La duración del espectáculo es mayor que la del original pero no va en desmedro de lo visto en escena. Se sumaron nuevos cuadros y se quitaron o acortaron otros. Las letras tienen agregados casi siempre aclaratorios que no alteran la vena lírica de Cibrián. Un excelente condimento es el realce dramático de Van Helsing que, así revisado, cobra una estatura de la que carecía. La partitura de Mahler recorre algunas melodías nuevas o remozadas y, en general, revisa la orquestación para descartar los innuendos y estallar en notas que realzan muchas escenas y agilizan los recitativos (en especial los del segundo acto).
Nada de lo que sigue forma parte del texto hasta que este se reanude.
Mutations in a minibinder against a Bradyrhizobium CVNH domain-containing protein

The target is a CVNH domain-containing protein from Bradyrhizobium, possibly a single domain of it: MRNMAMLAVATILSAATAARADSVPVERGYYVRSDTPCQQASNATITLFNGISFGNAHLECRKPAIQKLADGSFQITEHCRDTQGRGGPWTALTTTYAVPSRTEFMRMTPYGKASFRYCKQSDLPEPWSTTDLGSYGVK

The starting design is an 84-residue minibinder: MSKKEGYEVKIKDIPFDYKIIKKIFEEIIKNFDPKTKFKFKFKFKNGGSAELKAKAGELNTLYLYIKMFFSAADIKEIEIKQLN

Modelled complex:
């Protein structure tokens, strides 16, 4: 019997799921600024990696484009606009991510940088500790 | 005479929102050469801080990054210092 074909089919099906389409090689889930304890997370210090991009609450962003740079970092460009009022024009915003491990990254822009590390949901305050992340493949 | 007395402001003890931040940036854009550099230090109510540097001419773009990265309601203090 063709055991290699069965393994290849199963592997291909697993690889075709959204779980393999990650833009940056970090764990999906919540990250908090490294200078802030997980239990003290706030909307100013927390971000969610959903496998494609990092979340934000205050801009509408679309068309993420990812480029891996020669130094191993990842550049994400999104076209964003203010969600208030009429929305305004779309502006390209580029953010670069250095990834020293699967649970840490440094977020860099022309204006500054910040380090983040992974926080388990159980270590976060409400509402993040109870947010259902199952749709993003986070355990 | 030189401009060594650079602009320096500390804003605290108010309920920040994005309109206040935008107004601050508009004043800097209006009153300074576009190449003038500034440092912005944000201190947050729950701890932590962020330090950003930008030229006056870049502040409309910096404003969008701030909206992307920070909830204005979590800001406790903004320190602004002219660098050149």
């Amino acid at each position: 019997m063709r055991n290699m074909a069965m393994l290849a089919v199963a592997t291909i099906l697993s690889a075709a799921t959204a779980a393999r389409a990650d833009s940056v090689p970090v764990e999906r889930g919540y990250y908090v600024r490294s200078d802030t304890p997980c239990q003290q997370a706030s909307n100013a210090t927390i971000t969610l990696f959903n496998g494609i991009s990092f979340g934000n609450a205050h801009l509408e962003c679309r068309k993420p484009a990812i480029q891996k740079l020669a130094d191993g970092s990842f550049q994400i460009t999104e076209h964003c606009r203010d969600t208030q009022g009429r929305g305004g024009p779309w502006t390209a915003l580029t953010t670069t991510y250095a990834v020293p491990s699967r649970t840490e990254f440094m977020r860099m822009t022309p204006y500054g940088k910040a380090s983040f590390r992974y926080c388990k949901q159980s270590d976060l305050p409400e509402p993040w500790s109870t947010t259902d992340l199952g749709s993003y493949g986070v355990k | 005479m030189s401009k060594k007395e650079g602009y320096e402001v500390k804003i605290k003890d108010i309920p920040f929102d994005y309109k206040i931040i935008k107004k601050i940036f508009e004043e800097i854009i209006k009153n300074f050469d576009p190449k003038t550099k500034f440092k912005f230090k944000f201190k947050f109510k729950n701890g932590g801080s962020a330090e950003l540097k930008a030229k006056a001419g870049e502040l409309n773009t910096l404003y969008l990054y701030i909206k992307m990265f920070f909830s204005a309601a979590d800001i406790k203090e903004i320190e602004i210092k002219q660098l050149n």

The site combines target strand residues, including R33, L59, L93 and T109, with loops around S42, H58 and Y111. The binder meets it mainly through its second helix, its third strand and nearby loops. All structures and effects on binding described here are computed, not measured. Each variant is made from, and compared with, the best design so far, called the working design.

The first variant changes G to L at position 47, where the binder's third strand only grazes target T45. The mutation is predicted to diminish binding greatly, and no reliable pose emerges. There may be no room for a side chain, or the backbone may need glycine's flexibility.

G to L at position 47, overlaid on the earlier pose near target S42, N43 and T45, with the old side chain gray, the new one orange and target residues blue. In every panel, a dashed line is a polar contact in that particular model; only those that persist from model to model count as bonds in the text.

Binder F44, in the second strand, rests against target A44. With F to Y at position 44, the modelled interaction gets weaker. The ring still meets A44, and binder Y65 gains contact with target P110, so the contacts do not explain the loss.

La conjunción de alteraciones es positiva y se gana terreno en las arias ya instaladas que el público, sotto voce, corea encantado.
La orquesta, en cuya dirección alternan Ángel Mahler y su propio hijo, Damián, cuenta con la solvencia de una treintena de músicos sinfónicos que transitan cómodamente los vericuetos de una partitura bella y muchas veces exigida. El sonido, a partir de la ingeniería computerizada, resulta óptimo [incluyendo headmics].
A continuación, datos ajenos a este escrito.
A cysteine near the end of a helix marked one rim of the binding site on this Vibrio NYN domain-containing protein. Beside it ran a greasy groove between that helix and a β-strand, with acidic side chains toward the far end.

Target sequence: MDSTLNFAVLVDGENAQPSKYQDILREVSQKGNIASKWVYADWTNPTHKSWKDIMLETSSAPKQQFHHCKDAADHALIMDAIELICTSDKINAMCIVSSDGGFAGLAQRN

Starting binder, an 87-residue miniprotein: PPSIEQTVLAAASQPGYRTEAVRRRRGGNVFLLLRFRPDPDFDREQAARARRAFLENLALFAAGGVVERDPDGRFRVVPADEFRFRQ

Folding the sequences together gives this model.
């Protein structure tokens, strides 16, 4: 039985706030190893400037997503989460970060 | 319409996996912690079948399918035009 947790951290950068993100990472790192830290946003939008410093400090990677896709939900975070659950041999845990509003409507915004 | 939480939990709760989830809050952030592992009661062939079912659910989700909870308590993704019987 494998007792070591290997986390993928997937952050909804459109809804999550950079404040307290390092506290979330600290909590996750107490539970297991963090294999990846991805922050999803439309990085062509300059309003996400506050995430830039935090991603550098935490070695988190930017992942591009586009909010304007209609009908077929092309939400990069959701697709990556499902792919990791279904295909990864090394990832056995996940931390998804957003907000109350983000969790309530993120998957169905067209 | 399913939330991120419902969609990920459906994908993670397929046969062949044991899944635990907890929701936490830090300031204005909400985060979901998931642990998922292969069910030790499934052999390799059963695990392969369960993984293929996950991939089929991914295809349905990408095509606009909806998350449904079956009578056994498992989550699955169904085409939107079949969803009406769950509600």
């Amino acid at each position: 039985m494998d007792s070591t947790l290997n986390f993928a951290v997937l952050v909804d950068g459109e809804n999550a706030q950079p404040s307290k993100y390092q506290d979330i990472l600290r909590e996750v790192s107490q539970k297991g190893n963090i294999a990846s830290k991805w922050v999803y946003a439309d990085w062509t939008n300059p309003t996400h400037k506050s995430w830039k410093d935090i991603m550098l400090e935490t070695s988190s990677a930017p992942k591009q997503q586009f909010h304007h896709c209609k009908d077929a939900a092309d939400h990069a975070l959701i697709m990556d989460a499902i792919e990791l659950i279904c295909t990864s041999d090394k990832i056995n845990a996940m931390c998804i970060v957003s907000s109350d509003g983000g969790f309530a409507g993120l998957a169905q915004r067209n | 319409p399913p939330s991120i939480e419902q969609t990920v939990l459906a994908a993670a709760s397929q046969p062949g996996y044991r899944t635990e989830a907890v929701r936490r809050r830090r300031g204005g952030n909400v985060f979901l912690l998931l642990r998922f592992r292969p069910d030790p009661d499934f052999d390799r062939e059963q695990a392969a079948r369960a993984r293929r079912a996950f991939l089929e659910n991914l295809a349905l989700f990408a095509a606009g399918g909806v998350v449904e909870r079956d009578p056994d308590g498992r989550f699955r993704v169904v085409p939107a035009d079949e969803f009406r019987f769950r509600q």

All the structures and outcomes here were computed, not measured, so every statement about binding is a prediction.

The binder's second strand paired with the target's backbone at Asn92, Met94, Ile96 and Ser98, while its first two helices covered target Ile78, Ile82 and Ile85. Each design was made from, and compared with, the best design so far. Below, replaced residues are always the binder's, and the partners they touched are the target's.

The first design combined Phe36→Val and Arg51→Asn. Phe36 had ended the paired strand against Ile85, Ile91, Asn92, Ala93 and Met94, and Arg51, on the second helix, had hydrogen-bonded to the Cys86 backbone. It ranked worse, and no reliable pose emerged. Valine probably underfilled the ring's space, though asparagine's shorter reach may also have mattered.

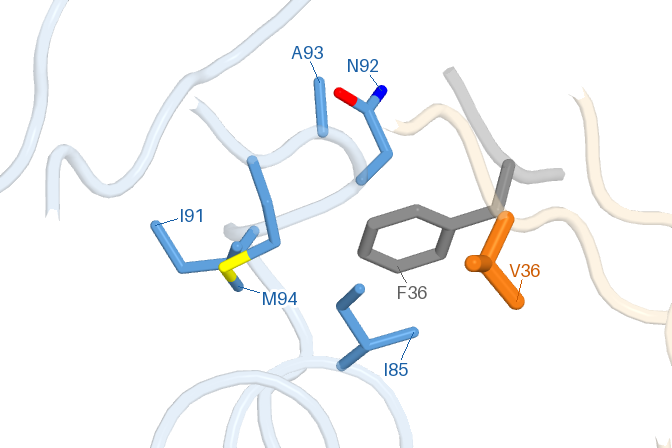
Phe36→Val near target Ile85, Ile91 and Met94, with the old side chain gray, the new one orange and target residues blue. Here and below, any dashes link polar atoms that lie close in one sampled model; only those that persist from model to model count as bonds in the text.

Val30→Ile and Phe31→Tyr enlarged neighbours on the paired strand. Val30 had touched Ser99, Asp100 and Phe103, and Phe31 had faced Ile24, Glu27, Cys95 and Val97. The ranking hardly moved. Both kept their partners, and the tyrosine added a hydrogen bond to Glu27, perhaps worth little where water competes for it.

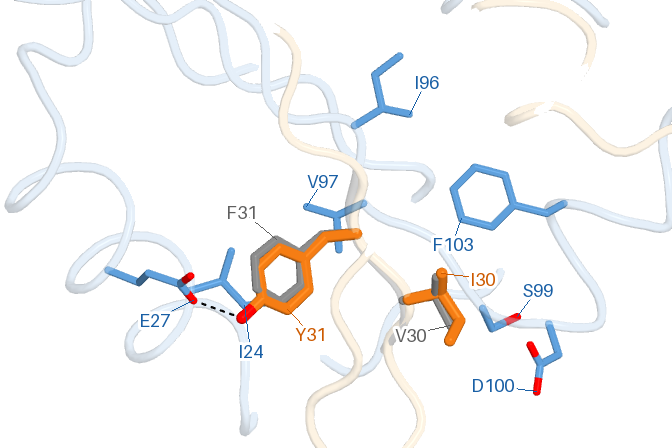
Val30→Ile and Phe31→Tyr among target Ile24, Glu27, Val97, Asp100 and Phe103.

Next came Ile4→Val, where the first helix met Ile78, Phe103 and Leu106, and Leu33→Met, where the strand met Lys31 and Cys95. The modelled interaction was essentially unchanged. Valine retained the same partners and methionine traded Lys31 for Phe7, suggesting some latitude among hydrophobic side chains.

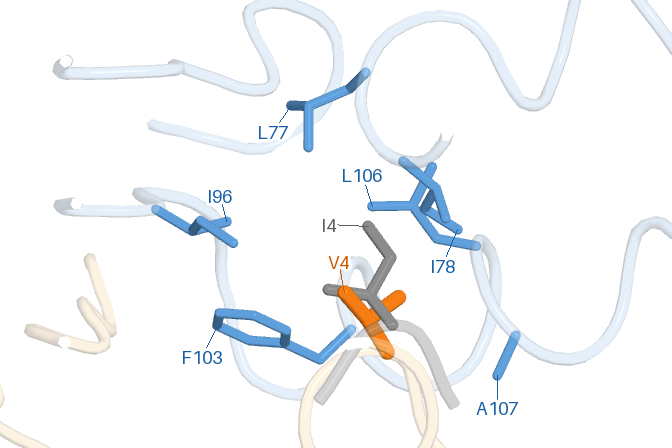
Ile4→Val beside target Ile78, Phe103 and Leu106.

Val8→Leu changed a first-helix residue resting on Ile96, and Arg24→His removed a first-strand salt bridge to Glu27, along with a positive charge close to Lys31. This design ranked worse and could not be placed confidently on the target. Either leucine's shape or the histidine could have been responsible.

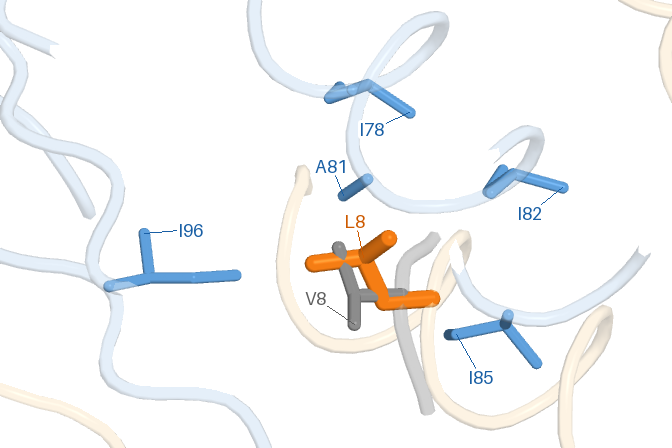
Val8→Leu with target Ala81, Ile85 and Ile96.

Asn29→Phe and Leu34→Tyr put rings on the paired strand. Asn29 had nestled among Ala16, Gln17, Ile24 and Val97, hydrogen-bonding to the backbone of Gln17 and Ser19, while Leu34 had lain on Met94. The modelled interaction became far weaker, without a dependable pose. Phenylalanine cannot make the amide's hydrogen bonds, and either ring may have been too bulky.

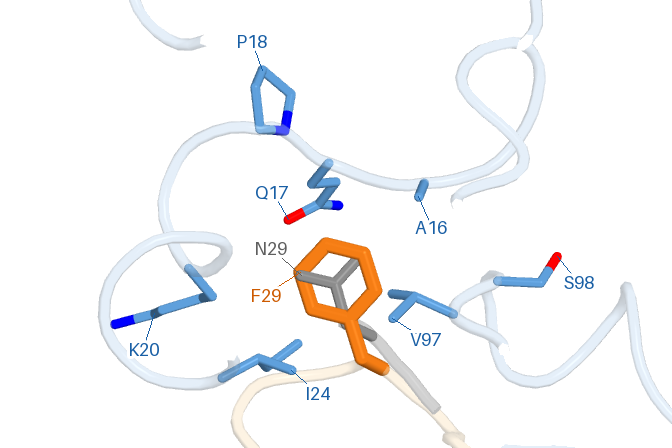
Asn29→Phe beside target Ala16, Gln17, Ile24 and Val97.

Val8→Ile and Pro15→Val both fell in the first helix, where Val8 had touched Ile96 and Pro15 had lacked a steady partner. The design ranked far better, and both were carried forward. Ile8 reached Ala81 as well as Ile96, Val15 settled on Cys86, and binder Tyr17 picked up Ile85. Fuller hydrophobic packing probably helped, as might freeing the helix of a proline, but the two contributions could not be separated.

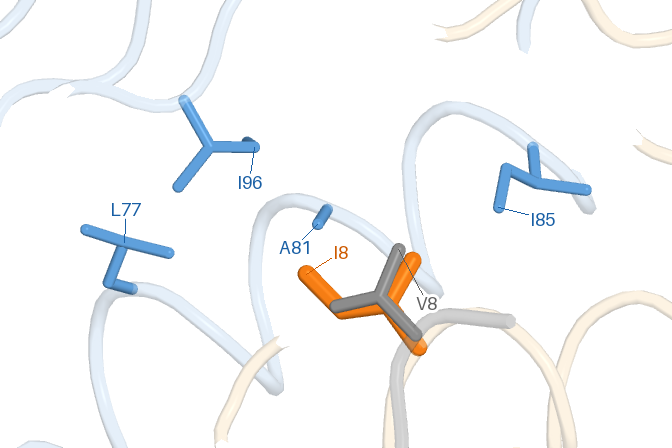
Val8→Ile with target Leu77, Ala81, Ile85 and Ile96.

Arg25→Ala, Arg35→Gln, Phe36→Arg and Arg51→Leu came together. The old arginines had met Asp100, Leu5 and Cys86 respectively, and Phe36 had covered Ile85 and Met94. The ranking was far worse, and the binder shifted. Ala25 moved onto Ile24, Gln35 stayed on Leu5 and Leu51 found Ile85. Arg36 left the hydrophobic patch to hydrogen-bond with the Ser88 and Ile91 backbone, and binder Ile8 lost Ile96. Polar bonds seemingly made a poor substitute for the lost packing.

El Conde Drácula que Juan Rodó propone muestra lo mejor de su voz y su consustanciación con la creatura que ha encarnado casi exclusivamente y por espacio de dos décadas. El aria final, acompañado por una superlativa acción de las cuerdas, es magnífica. Igual realce obtiene el solo de la ‘nanny’ hecho por Adriana Rolla: el público lo aplaude con largura. El Dr Van Helsing, encarnado por Germán Barceló, es otra revelación que pisa muy firme: hay real densidad en su composición.
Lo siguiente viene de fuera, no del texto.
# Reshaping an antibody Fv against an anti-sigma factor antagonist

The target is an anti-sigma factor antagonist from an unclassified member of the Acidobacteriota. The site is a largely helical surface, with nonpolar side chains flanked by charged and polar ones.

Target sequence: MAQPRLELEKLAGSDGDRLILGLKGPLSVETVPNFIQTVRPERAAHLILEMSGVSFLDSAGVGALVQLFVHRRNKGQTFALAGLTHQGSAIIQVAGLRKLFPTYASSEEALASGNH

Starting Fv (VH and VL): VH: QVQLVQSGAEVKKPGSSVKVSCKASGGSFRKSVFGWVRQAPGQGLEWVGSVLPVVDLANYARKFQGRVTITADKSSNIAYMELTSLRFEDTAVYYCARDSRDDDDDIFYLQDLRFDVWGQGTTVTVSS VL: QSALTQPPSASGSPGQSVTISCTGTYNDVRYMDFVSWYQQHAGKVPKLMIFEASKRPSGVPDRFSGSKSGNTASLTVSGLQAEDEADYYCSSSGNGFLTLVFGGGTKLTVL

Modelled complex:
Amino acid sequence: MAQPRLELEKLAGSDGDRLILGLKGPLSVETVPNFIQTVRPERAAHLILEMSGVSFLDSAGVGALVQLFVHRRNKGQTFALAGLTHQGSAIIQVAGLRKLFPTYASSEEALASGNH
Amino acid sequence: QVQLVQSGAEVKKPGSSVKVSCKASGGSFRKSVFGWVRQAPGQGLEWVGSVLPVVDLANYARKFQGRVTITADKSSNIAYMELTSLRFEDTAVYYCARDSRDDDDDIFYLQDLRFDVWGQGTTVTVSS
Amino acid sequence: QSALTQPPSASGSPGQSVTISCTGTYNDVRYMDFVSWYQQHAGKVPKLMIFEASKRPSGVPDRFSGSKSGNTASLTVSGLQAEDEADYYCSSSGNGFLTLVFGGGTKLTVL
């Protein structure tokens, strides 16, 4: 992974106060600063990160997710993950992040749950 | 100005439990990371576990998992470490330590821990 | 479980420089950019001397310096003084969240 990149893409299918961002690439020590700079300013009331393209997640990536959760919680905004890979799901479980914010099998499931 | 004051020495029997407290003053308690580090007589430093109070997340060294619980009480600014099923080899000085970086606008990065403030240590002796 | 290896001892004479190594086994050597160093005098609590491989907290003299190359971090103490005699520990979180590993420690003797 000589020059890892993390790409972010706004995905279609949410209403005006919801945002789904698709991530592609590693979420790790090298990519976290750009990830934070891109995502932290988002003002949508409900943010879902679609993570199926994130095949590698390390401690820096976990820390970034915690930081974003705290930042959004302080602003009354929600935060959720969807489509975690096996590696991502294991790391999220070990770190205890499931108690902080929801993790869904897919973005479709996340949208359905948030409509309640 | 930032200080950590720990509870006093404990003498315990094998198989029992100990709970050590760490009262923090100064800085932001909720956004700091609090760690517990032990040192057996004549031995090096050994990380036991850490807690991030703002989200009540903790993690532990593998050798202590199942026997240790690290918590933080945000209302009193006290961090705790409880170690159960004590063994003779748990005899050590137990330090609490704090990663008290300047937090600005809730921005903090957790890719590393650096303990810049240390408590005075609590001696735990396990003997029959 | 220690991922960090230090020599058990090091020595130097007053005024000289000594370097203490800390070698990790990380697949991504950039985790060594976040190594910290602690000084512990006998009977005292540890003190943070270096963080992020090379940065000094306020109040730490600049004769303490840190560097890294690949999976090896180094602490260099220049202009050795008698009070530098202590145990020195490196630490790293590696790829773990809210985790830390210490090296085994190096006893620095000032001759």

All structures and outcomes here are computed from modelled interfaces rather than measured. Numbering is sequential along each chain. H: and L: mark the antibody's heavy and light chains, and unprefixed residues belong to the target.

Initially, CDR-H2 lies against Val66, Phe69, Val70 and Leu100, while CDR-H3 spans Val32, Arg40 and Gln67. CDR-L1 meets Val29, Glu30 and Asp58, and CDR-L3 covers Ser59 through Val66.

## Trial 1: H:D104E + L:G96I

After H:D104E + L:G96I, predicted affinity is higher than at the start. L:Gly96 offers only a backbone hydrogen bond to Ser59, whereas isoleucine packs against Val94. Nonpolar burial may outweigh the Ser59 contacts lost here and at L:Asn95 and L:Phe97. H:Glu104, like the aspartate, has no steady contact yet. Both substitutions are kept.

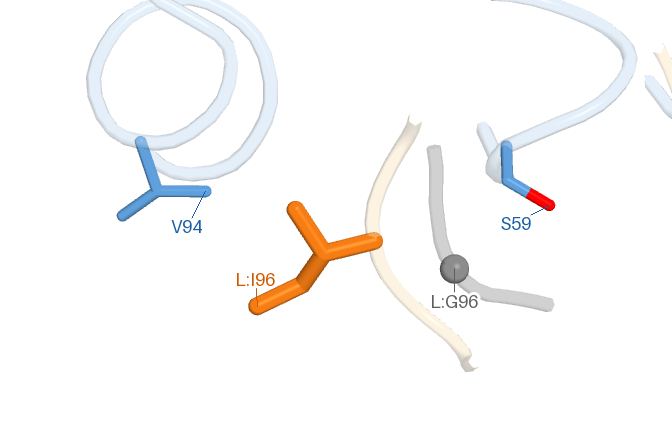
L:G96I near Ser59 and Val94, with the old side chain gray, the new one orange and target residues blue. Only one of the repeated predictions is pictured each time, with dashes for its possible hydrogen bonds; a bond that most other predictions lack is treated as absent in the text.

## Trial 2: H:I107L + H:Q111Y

Candela Cibrián combina una actuación sin reveses con una voz de exquisito timbre: su Mina Murray es tan comprensiva como valiente, tan tímida como osada. La Lucy de Luna Pérez Lening tiene una afinación brillante y una actitud al borde de la desmesura [sobre todo en las escenas iniciales]. Leonel Fransezze es un Johnatan Harker cuya buena voz trasciende su experiencia en escena.
La preparación vocal de todo el elenco permite que las letras lleguen con claridad [cosa que no siempre sucede en el mundo de los musicales]. Coreografías y el constante movimiento escénico fluyen en un continuum que sorprende y atrapa. La ansiedad de los más jóvenes del elenco los lleva a exagerar movimientos [hay una posadera que definitivamente debe medirse]. Se destacan la mascota de Ezequiel Rojo, el Matías de Mariano Zito, la Mujer Tormenta de Gabriela Peyrano, y los gitanos hechos por Florencia Spinelli y Rodrigo Rivero.
El dúo Cibrián Campoy-Mahler no hace sino reverdecer sus laureles a la hora del broche final. El público ovaciona el espectáculo. La copa con la que brindan los autores frente al aplauso es el brindis emocionado de dos creadores frente a su propio clásico que cumple veinte pero nació maduro.